= EXERCISE AIM =
In the data below, find the line with "Numbering is sequential" and the line with "## Mutant 4", then restate both and every line between them exactly, minus the pictures.

(Records contained in a dataset)
☆ ☆ ☆ ☆ ☆ ☆ ☆
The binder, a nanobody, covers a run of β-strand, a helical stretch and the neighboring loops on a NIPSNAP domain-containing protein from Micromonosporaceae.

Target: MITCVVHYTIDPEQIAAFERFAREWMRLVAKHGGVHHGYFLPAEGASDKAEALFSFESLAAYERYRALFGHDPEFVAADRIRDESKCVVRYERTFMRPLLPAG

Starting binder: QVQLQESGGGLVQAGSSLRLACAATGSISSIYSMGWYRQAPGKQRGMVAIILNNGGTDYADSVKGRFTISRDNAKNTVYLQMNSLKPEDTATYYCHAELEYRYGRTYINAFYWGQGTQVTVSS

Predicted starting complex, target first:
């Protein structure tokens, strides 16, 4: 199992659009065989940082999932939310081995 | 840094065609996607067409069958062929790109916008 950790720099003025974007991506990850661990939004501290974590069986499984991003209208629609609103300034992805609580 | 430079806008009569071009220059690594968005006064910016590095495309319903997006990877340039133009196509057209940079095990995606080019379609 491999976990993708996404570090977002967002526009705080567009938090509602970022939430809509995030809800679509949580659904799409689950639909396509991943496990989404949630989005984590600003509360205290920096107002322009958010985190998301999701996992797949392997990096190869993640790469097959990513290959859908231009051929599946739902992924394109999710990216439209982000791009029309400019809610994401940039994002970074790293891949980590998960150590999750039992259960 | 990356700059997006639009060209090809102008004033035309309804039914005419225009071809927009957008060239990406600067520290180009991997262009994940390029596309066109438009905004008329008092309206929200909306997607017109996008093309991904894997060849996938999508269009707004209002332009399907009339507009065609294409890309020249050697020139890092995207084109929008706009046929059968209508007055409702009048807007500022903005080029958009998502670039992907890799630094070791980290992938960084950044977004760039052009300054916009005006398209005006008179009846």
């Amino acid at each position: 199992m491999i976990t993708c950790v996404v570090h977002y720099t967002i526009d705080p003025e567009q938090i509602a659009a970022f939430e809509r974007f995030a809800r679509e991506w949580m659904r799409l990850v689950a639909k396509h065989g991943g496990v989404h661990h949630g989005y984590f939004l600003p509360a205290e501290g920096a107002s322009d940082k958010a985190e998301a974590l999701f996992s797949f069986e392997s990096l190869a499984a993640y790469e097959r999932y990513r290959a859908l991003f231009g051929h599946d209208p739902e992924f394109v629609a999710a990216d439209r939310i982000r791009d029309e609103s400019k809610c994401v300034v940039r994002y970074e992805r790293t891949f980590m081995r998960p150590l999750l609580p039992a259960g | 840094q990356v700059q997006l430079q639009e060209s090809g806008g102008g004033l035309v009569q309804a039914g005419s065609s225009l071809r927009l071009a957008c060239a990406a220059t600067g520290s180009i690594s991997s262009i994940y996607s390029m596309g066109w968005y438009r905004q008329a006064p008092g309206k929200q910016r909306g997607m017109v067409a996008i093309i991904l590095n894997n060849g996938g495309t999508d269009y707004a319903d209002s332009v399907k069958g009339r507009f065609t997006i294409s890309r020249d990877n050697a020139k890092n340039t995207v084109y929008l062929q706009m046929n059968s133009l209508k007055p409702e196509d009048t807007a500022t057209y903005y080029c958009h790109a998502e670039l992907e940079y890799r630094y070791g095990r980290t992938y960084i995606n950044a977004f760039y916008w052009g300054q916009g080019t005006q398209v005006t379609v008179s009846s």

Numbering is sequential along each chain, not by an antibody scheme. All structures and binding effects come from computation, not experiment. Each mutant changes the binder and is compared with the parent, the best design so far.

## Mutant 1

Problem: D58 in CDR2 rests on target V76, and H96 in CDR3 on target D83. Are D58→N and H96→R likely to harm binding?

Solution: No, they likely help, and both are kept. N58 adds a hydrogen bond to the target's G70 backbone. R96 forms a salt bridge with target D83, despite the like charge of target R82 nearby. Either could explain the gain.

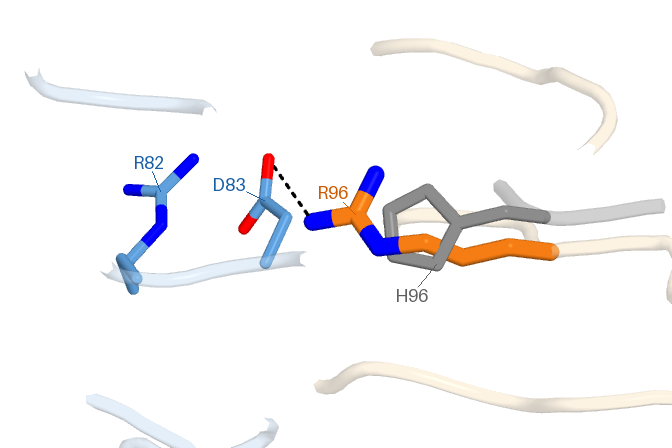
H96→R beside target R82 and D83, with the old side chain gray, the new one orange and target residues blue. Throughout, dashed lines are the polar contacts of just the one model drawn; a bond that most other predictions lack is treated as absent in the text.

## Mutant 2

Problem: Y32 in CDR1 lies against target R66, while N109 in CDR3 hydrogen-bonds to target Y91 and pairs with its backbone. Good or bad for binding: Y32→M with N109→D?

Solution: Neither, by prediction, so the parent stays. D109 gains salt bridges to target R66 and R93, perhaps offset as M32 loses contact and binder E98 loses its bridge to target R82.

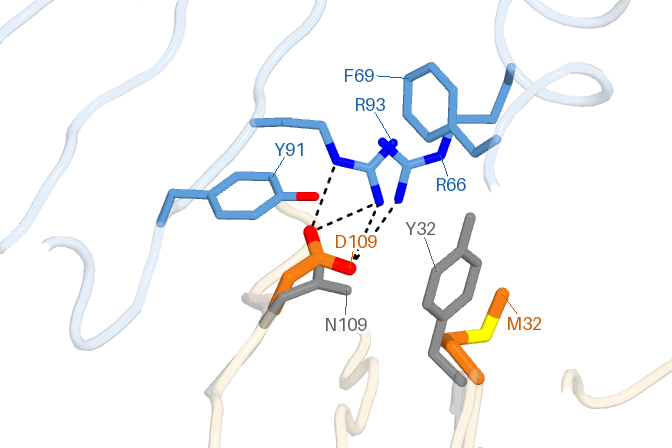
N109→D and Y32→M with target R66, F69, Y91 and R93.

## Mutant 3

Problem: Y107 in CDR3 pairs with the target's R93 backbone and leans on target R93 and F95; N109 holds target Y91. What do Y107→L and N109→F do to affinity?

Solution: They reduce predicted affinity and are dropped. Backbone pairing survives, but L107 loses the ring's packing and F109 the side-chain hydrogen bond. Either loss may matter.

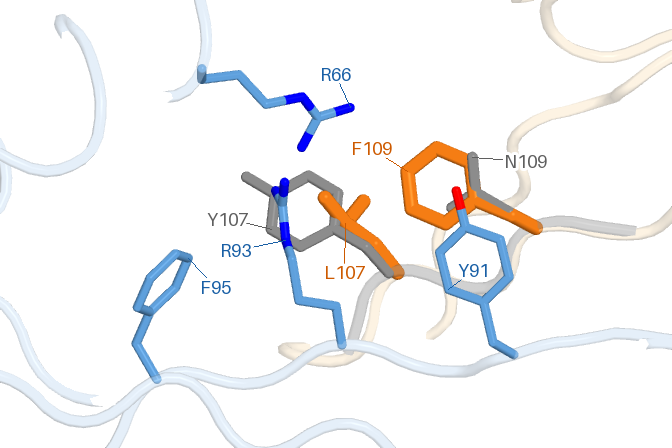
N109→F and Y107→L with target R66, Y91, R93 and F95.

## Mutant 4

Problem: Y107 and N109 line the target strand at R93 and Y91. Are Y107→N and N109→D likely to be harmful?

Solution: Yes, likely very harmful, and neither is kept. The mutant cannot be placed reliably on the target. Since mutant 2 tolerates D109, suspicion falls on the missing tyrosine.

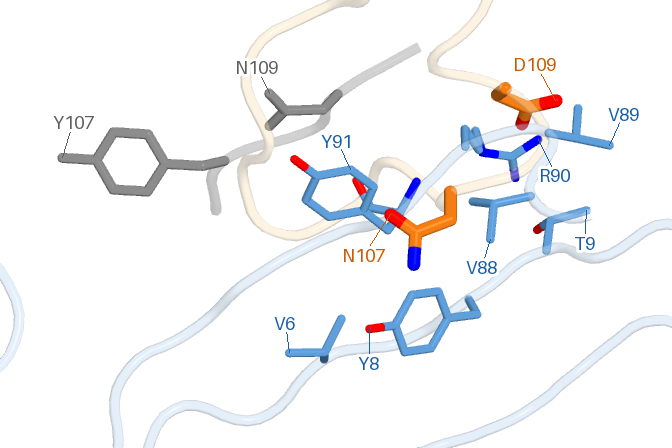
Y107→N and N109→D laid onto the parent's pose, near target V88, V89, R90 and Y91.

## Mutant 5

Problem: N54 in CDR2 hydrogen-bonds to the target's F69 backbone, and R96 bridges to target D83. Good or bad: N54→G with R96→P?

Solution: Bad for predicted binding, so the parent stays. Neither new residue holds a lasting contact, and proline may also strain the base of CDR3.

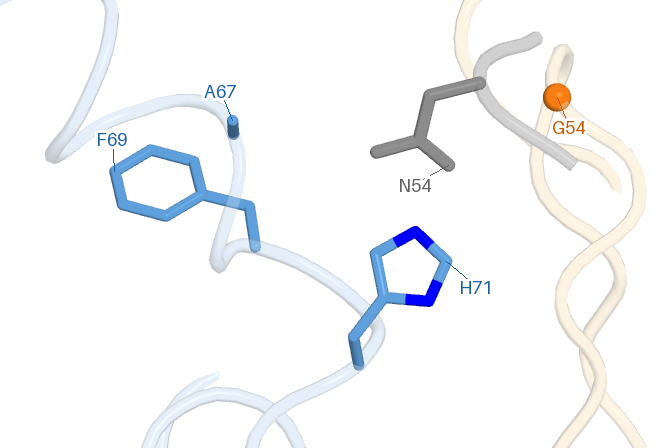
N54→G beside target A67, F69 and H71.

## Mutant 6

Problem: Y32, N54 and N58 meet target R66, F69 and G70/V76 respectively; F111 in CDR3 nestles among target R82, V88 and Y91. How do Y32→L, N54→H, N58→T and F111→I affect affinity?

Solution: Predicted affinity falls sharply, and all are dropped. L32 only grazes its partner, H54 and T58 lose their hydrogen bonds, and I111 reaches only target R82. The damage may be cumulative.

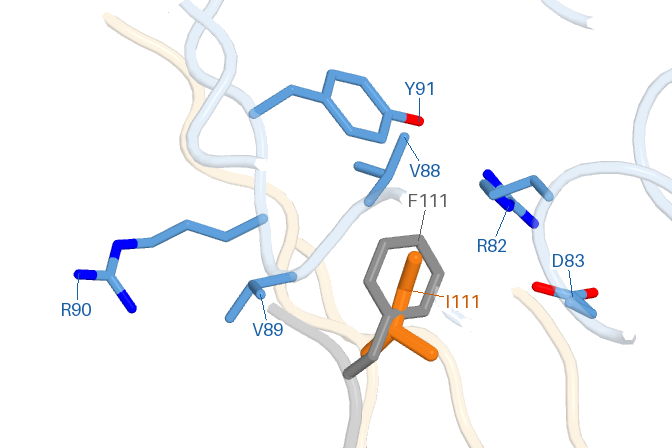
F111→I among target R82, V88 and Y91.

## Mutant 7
☆ ☆ ☆ ☆ ☆ ☆ ☆
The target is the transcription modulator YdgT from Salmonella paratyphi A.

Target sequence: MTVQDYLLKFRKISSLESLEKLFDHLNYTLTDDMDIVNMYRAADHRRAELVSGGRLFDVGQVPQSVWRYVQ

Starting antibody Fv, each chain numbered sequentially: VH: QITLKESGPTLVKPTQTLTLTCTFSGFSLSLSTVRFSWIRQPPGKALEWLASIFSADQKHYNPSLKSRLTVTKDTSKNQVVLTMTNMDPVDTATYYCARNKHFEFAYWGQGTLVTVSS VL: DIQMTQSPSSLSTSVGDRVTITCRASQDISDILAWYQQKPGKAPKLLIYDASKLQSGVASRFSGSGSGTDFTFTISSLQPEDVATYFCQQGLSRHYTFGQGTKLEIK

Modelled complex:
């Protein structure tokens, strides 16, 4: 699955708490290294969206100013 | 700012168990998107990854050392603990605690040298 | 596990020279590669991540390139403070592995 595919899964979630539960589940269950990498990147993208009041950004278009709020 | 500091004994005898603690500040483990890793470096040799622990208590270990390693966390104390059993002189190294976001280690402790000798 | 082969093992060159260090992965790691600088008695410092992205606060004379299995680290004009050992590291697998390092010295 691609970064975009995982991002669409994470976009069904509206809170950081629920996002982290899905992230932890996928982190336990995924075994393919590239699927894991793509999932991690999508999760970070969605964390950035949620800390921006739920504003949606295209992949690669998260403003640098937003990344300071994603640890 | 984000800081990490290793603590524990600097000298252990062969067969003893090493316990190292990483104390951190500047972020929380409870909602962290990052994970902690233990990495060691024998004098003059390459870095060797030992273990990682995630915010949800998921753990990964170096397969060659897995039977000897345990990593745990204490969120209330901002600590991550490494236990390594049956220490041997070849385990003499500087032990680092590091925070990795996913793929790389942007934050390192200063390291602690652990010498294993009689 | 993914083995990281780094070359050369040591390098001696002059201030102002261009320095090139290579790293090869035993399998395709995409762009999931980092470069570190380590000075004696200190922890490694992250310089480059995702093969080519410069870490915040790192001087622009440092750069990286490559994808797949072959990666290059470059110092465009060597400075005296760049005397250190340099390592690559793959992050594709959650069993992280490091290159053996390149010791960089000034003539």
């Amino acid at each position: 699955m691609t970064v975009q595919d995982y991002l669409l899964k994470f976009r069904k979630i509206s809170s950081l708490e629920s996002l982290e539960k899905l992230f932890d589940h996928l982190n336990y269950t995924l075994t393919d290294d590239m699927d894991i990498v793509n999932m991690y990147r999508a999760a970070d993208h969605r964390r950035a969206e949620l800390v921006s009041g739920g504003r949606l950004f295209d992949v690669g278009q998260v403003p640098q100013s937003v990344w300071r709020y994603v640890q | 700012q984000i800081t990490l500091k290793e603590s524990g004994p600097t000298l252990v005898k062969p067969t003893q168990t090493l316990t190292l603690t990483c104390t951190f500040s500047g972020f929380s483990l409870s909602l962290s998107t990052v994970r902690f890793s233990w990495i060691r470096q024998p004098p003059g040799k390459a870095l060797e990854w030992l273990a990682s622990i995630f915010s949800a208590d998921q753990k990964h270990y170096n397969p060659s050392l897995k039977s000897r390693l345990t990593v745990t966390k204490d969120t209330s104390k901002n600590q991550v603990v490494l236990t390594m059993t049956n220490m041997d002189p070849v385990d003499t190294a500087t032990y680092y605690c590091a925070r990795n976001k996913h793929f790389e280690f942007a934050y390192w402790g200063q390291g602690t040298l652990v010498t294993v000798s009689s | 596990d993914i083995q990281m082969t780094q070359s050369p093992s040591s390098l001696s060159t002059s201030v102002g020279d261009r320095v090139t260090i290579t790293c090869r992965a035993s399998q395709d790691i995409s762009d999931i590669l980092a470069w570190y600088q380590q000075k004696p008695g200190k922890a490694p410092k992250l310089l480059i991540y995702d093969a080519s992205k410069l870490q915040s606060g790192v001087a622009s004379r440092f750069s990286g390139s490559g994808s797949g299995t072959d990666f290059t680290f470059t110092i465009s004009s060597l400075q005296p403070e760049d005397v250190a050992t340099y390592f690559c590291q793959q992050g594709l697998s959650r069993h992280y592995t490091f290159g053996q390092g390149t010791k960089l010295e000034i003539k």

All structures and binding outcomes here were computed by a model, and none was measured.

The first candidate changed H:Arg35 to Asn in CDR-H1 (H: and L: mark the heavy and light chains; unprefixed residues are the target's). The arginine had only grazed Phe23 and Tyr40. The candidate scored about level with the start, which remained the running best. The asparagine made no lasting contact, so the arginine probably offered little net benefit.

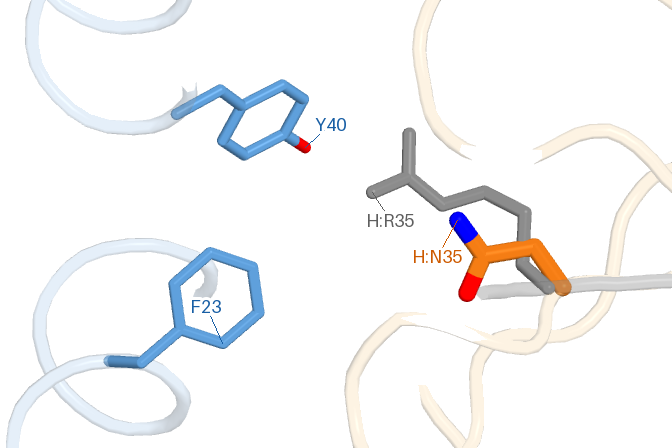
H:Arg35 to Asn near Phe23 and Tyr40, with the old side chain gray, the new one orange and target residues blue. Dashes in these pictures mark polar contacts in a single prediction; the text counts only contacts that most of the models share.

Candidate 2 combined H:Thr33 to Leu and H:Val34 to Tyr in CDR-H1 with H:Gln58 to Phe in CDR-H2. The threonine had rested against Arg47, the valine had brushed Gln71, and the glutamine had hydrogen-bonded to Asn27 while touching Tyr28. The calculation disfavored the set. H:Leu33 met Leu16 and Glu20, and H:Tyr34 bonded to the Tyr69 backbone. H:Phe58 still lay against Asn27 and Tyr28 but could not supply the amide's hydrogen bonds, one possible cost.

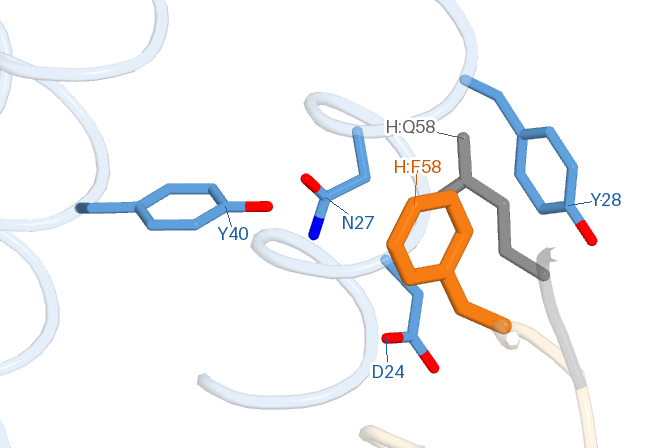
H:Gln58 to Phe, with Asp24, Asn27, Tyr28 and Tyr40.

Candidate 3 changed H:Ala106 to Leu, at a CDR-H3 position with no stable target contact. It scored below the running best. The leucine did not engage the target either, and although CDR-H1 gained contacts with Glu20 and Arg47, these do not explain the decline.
☆ ☆ ☆ ☆ ☆ ☆ ☆
= TASK ANSWER =
Numbering is sequential along each chain, not by an antibody scheme. All structures and binding effects come from computation, not experiment. Each mutant changes the binder and is compared with the parent, the best design so far.

## Mutant 1

Problem: D58 in CDR2 rests on target V76, and H96 in CDR3 on target D83. Are D58→N and H96→R likely to harm binding?

Solution: No, they likely help, and both are kept. N58 adds a hydrogen bond to the target's G70 backbone. R96 forms a salt bridge with target D83, despite the like charge of target R82 nearby. Either could explain the gain.

H96→R beside target R82 and D83, with the old side chain gray, the new one orange and target residues blue. Throughout, dashed lines are the polar contacts of just the one model drawn; a bond that most other predictions lack is treated as absent in the text.

## Mutant 2

Problem: Y32 in CDR1 lies against target R66, while N109 in CDR3 hydrogen-bonds to target Y91 and pairs with its backbone. Good or bad for binding: Y32→M with N109→D?

Solution: Neither, by prediction, so the parent stays. D109 gains salt bridges to target R66 and R93, perhaps offset as M32 loses contact and binder E98 loses its bridge to target R82.

N109→D and Y32→M with target R66, F69, Y91 and R93.

## Mutant 3

Problem: Y107 in CDR3 pairs with the target's R93 backbone and leans on target R93 and F95; N109 holds target Y91. What do Y107→L and N109→F do to affinity?

Solution: They reduce predicted affinity and are dropped. Backbone pairing survives, but L107 loses the ring's packing and F109 the side-chain hydrogen bond. Either loss may matter.

N109→F and Y107→L with target R66, Y91, R93 and F95.

## Mutant 4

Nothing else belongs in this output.